Cloud as a Service to Customer

Cloud as a Service to Customer

The cloud computing that are evolving as a service in the cloud are being provided by big enterprises with a heavy investment with resource and technology which are accessed by others via the internet. The resources are accessed in this manner as a service – often on a subscription basis. The users of the services being offered often have very little knowledge of the technology being used. The users also have no control over the infrastructure that supports the technology they are using. There are six different forms that have been consolidated so far to understand how the services are being provided to the customers:


1. SaaS:

This types of cloud computing delivers a single application through the browser to thousands of customers using a multitenant architecture. On the customer side, it means no upfront investment in servers or software licensing; on the provider side, with just one app to maintain, costs are low compared to conventional hosting. SaaS is also common for HR apps and has even worked its way up the food chain to ERP, with players such as Workday. And some who could have predicted the sudden rise of SaaS desktop applications, such as Google Apps and Zoho Office.

2. Utility computing

The  idea  is not  new,  but  this  form  of  cloud  computing  is getting  new  life from Amazon.com, Sun, IBM, and others who now offer storage and virtual servers that IT can access on demand. Early enterprise adopters mainly use utility computing for supplemental, non-mission-critical needs, but one day, they may replace parts of the datacenter. Other providers offer solutions that help IT create virtual datacenters from    commodity      servers,            such     as            3Tera's AppLogic         and      Cohesive          Flexible Technologies Elastic Server on Demand.
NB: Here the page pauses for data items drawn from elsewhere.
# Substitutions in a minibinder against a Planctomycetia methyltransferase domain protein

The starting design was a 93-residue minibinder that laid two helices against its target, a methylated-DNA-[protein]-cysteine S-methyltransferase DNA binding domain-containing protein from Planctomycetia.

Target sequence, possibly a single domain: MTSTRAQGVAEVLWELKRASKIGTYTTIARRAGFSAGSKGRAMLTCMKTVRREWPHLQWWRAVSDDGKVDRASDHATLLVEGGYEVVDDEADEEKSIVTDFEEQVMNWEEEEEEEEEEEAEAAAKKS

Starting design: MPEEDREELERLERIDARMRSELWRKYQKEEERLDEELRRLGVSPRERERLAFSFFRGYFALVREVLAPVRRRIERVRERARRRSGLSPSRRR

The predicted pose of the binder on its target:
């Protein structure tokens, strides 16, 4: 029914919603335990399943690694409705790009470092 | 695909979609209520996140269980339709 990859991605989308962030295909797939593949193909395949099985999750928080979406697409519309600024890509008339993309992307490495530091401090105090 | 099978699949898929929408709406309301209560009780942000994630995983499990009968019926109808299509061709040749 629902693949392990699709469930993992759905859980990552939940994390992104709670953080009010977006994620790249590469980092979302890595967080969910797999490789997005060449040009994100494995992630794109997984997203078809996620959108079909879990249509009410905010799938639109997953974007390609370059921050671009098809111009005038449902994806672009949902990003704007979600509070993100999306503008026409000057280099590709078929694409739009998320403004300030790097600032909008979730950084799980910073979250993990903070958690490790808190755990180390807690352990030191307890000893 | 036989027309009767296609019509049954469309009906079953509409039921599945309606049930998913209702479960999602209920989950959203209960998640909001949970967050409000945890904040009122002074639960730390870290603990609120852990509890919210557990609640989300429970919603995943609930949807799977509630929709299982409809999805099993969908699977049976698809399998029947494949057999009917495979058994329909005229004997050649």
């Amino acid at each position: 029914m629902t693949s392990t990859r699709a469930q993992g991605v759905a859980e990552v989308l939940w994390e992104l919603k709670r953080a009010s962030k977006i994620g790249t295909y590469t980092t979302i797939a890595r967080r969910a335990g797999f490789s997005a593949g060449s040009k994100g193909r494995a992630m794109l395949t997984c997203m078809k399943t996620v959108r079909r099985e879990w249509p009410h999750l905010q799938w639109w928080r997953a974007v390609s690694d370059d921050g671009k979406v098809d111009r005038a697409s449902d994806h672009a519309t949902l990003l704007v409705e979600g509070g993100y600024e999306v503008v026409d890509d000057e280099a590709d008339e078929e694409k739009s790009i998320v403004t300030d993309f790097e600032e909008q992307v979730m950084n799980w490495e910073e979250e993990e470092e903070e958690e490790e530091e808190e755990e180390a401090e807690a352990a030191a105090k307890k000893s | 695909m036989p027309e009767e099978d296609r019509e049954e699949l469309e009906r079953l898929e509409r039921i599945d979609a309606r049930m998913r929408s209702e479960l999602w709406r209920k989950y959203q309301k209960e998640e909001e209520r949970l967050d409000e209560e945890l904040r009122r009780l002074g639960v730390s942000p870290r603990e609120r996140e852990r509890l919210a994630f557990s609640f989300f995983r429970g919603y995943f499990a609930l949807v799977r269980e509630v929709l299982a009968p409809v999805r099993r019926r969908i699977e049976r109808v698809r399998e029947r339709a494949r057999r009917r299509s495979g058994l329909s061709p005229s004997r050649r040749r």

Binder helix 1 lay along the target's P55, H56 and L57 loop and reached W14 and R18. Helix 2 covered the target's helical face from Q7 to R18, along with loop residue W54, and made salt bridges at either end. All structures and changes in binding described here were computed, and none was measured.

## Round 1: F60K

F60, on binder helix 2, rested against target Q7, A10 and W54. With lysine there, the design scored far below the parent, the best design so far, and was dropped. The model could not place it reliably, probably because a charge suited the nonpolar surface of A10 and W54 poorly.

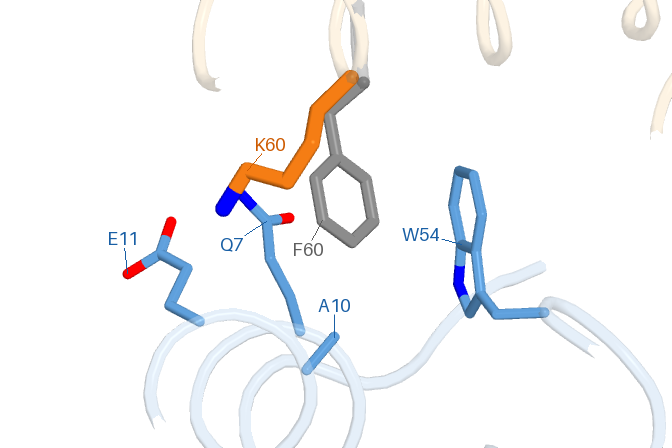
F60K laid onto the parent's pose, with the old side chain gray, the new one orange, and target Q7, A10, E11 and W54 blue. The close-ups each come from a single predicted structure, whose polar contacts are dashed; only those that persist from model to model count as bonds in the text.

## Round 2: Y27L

Liquid Computing's LiquidQ offers similar capabilities, enabling IT to stitch together memory, I/O, storage, and computational capacity as a virtualized resource pool available over the network.

3. Web services in the cloud closely related to SaaS

Web service providers offer APIs that enable developers to exploit functionality over the Internet, rather than delivering full-blown applications. They range from providers offering discrete business services -- such as Strike Iron and Xignite -- to the full range of APIs offered by Google Maps, ADP payroll processing, the U.S. Postal Service, Bloomberg, and even conventional credit card processing services.

4. Platform as a service ‘Another SaaS variation’

This type of cloud computing deliver development environments as a service. You build  your  own  applications  that  run  on  the  provider's  infrastructure  and  are delivered to your users via the Internet from the provider's servers. Like Legos, these services are constrained by the vendor's design and capabilities, so you don't get complete freedom, but you do get predictability and pre-integration.  Prime examples include Coghead and the new Google App Engine. For extremely lightweight development, cloud-based abound, such as Yahoo Pipes or Dapper.net.

5. MSP (managed service providers)

One of the oldest forms of cloud computing, a managed service is basically an application exposed to IT rather than to end-users, such as a virus scanning service for e-mail or an application monitoring service (which Mercury, among others, provides). Managed security services delivered by SecureWorks, IBM, and Verizon fall into this category, as do such cloud-based anti-spam services as Postini, recently acquired by Google. Other offerings include desktop management services, such as those offered by CenterBeam or Everdream.

6. Service commerce platforms


A hybrid of SaaS and MSP, this cloud computing service offers a service hub that users interact with. They're most common in trading environments, such as expense management systems that allow users to order travel or secretarial services from a common platform that then coordinates the service delivery and pricing within the specifications set by the user. Think of it as an automated service bureau. Well- known examples include Rearden Commerce and Ariba.